Долгое время храм был действующим, но война сделала свое дело. Теперь храм реставрируют, хотя в пригожем убранстве его кружевных карнизов и в попытке соединить мотивы древнерусского храма и крепостных башен есть что-то неорганичное. И, главное, жаль, что вся эта благодать — посадки, культурные и общепитовские точки и сам храм заслоняют поставленный еще в прошлом веке строгий и торжественный обелиск с изображением воинской доблести и победы, увенчанный золоченым куполом и крестом, символом победившей христианской веры. То-то было просторно глазу, когда стоял обелиск один на этом возвышенном месте, стоял как перст памяти и виден был километров на двадцать. Ну а теперь почти от самой Тулы поставлены указатели к этому месту — не заблудишься.
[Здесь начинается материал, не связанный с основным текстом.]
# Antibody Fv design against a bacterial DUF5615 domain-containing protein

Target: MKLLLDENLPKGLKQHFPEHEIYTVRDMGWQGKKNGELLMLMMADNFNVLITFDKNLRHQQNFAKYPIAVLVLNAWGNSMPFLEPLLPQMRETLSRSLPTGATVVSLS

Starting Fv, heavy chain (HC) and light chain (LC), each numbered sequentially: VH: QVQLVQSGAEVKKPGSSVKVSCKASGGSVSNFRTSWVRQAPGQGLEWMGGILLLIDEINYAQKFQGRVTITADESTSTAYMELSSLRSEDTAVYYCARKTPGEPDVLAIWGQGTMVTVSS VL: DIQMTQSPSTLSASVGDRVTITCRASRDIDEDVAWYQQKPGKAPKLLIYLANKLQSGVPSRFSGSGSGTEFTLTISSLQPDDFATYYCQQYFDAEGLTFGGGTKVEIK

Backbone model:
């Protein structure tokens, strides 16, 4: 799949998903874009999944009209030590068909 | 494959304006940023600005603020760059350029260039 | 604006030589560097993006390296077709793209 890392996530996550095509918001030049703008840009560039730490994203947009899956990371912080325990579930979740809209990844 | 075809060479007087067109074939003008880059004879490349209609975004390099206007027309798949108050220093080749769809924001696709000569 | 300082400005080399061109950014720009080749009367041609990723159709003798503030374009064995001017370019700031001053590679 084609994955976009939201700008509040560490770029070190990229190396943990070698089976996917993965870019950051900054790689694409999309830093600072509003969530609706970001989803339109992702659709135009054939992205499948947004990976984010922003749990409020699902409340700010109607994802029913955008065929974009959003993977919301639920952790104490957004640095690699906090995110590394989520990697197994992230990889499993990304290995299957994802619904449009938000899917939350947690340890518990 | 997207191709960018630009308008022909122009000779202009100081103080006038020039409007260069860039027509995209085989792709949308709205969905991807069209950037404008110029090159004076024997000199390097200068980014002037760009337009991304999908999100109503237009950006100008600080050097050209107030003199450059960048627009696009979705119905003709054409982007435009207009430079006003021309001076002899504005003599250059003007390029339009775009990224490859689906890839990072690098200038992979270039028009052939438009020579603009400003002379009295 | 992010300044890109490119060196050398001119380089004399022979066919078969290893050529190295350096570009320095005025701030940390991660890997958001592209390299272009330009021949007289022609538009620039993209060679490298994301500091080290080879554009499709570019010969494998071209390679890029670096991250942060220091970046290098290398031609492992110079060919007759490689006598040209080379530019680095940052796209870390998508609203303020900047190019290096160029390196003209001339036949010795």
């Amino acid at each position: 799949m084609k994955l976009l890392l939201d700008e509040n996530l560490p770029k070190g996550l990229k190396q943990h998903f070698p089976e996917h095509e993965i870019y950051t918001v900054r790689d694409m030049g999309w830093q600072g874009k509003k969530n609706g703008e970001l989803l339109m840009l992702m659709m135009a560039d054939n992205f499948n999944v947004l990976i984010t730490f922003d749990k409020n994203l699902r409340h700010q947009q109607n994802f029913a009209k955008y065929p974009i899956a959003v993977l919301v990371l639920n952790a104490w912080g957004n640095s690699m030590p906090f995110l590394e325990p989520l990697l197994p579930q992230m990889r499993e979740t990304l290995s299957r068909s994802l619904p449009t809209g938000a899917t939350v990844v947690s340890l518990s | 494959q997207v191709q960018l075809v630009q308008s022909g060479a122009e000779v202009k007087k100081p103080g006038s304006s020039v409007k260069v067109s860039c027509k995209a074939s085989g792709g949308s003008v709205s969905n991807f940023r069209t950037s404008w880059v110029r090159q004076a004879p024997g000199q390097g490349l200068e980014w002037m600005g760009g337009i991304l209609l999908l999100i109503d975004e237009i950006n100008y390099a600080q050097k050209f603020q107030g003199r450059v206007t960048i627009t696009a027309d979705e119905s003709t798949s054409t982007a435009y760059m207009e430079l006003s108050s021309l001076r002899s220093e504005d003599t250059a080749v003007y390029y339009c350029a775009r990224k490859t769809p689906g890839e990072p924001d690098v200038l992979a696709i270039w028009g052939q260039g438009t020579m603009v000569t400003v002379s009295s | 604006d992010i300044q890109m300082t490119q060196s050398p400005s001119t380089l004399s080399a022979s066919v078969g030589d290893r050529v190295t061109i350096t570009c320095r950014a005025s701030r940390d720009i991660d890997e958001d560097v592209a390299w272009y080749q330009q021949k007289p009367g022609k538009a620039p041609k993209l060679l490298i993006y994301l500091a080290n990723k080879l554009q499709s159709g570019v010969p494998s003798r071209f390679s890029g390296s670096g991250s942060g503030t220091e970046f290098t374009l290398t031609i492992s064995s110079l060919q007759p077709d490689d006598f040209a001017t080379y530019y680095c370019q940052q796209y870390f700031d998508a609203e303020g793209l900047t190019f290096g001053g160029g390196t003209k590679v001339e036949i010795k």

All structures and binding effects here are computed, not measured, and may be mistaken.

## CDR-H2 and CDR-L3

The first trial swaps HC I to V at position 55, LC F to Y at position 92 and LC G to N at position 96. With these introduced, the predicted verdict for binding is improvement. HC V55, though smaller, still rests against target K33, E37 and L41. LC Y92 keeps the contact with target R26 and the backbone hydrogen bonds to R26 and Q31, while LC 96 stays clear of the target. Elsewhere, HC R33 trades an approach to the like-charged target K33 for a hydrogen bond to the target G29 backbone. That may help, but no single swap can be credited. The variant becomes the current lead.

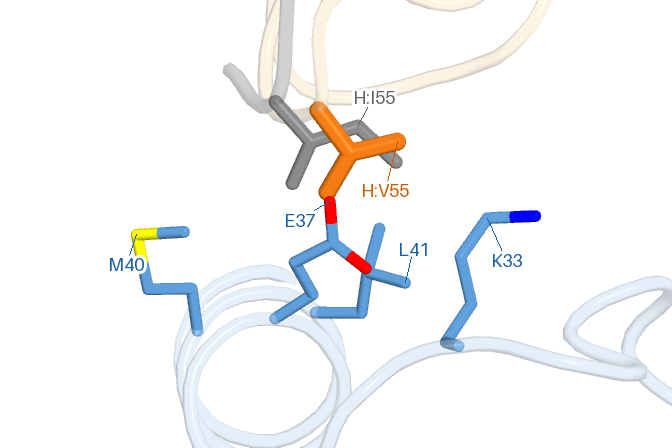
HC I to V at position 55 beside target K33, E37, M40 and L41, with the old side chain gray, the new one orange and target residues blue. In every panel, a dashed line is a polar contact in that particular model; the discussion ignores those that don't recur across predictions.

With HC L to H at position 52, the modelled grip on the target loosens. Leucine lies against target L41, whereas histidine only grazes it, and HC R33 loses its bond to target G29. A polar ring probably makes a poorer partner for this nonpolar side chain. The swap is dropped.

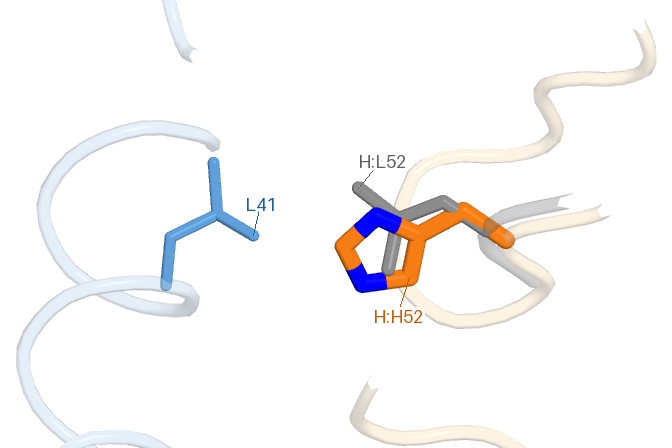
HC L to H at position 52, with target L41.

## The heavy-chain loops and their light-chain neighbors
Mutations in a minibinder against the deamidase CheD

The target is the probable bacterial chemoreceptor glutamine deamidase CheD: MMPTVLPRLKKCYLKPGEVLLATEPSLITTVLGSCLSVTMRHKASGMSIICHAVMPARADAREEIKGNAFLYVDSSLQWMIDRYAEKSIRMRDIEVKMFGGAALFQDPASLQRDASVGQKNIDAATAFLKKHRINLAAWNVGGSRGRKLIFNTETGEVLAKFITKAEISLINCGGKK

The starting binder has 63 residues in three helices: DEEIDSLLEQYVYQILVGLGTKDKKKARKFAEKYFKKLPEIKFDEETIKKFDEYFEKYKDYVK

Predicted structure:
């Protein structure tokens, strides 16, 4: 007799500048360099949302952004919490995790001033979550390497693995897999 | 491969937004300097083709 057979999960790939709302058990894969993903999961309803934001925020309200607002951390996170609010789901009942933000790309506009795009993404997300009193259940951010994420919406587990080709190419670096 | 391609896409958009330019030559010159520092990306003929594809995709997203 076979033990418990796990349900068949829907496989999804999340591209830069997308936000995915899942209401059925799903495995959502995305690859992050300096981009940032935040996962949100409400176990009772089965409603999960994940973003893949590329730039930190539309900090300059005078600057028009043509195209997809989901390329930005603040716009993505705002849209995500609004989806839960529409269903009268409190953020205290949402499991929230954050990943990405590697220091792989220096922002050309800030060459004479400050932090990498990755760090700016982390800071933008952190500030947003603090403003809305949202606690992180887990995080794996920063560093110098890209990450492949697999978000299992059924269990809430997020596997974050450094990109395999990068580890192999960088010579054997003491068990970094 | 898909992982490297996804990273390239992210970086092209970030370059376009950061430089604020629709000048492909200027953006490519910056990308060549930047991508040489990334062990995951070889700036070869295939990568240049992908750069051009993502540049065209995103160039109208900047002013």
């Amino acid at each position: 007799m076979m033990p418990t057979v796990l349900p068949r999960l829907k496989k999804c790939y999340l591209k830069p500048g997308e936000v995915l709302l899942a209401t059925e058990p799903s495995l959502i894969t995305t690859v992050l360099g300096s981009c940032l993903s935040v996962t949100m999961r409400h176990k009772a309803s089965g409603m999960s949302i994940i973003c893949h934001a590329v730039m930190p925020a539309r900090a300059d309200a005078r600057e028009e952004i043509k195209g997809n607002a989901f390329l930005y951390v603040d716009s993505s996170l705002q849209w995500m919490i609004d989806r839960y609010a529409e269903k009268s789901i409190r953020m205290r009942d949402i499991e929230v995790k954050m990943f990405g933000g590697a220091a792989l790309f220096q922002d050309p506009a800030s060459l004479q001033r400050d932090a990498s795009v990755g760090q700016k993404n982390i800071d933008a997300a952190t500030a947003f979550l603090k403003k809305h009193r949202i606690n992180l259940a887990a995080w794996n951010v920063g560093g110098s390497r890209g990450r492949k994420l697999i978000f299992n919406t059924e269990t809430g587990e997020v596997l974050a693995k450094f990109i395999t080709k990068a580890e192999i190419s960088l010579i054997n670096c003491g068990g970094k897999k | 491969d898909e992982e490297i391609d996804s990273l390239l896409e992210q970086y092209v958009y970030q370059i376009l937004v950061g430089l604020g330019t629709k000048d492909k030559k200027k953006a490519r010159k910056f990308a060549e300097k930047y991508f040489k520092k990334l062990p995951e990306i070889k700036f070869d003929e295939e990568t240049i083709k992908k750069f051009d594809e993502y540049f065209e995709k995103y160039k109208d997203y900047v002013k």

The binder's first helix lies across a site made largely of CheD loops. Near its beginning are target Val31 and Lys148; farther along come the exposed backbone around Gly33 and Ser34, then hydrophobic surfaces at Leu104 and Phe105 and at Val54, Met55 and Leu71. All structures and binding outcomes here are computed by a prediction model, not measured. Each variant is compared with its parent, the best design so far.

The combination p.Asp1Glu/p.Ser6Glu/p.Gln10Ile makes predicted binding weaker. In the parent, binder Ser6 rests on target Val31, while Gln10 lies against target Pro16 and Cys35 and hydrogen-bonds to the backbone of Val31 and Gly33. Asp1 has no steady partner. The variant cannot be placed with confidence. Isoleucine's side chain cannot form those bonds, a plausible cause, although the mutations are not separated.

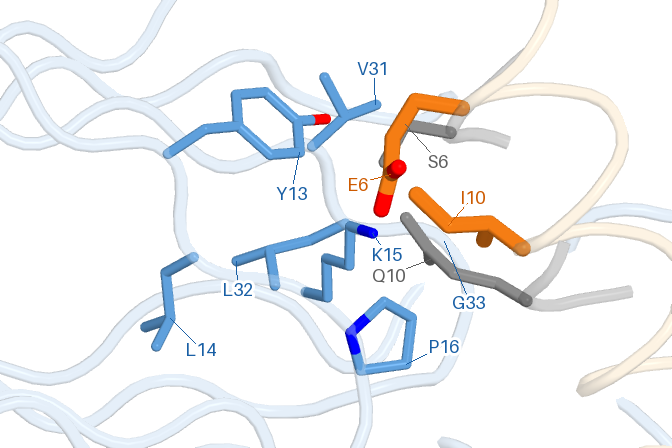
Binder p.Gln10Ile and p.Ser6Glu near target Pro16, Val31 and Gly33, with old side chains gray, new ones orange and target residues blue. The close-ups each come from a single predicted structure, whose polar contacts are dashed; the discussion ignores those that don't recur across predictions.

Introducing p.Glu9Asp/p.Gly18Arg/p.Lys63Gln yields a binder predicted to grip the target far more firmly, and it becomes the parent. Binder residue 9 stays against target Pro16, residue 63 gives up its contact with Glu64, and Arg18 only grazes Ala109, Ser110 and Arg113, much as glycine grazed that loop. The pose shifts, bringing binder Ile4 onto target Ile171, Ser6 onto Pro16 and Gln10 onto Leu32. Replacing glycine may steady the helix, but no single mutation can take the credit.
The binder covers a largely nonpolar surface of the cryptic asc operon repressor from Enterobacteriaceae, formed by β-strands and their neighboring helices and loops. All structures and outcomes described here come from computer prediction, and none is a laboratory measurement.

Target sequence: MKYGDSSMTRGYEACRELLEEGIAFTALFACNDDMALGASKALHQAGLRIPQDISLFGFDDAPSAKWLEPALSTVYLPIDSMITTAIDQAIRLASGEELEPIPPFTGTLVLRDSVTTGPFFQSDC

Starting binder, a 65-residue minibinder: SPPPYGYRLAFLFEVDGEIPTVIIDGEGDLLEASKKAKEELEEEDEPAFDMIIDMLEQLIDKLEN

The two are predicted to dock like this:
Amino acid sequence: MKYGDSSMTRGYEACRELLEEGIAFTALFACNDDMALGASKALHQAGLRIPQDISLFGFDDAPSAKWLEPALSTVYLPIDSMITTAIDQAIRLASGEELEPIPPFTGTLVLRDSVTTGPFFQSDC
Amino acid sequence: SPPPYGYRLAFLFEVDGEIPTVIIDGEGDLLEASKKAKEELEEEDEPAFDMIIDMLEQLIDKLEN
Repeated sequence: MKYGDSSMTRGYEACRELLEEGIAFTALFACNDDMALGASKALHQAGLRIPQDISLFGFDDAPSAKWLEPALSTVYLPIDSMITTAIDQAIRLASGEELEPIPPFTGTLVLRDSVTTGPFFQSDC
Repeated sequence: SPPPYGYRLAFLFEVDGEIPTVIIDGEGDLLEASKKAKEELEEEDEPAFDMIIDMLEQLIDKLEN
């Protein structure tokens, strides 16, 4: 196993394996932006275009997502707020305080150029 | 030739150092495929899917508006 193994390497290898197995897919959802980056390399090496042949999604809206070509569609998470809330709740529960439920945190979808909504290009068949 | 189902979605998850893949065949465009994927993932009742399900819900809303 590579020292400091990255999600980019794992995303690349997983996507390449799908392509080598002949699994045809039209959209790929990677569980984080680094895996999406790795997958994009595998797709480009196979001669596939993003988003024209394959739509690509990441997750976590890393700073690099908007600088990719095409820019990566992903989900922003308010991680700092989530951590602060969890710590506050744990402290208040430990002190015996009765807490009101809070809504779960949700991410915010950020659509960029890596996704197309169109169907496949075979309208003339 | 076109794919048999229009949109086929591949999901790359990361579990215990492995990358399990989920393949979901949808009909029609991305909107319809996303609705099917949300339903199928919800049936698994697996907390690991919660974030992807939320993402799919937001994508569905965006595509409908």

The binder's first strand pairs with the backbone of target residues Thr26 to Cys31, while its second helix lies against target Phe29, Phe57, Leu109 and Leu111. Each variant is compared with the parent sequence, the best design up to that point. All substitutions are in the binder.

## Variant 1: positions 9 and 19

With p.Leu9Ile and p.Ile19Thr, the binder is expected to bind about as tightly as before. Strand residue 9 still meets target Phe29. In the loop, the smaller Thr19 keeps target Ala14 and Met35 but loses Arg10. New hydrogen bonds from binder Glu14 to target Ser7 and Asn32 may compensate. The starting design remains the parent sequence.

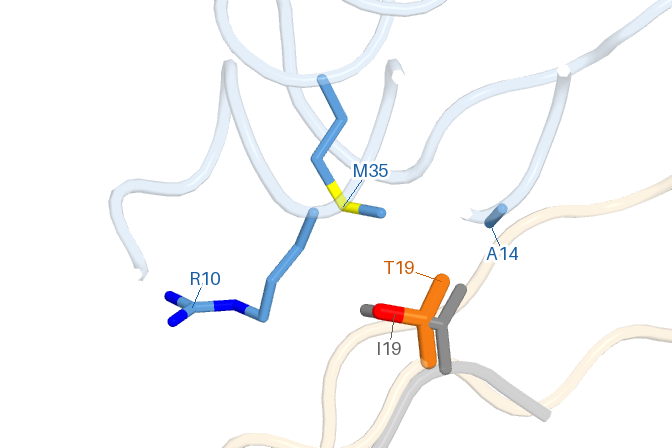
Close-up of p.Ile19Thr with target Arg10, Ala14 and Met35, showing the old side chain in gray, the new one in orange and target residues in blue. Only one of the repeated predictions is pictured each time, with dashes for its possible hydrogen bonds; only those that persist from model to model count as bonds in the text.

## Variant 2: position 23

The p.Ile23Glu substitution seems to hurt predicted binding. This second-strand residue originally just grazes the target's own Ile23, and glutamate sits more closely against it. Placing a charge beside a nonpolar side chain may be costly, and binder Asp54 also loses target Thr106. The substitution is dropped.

Однако у меня был свой путь к Куликову полю, ведь Дмитрий шел со своими дружинами через Коломну, потом по рязанской земле и вышел к Дону. В Рязань он не заходил, не хотел Олега, рязанского князя, тревожить — пусть сам решает, с кем ему быть, с Русью или Мамаем, а на земле рязанской не велел своим воинам трогать ни былинки, ни зернышка...
А начал я свой путь с Московского Кремля — сколько раз приходил на эти святые места... Когда случилось киевскому князю Юрию Долгорукому облюбовать место для крепости у слияния рек Москвы, Неглинки и Яузы и тем заложить здесь новый город — не знал он еще, что так будет положено начало новой большой Руси, Руси Московской. Сколько раз будет гореть город Москва, будет разорен и разграблен и будет вновь и вновь возрождаться из пепла, чтобы стать потом великим городом, славной нашей столицею. И Дмитрий, князь Московский, сделает для этого так много в своей жизни! Но как охватить это событие?.. Как подойти к нему из наших восьмидесятых годов двадцатого века? Момент самой битвы — это, скорее, удел кинематографа, он скрыл бы за внешним действием глаза героев, характеры, и никакой масштабностью тут не удивишь. Масштабность и значение этого события в другом — в его народном характере, в силе объединенной Руси, в становлении русской государственности.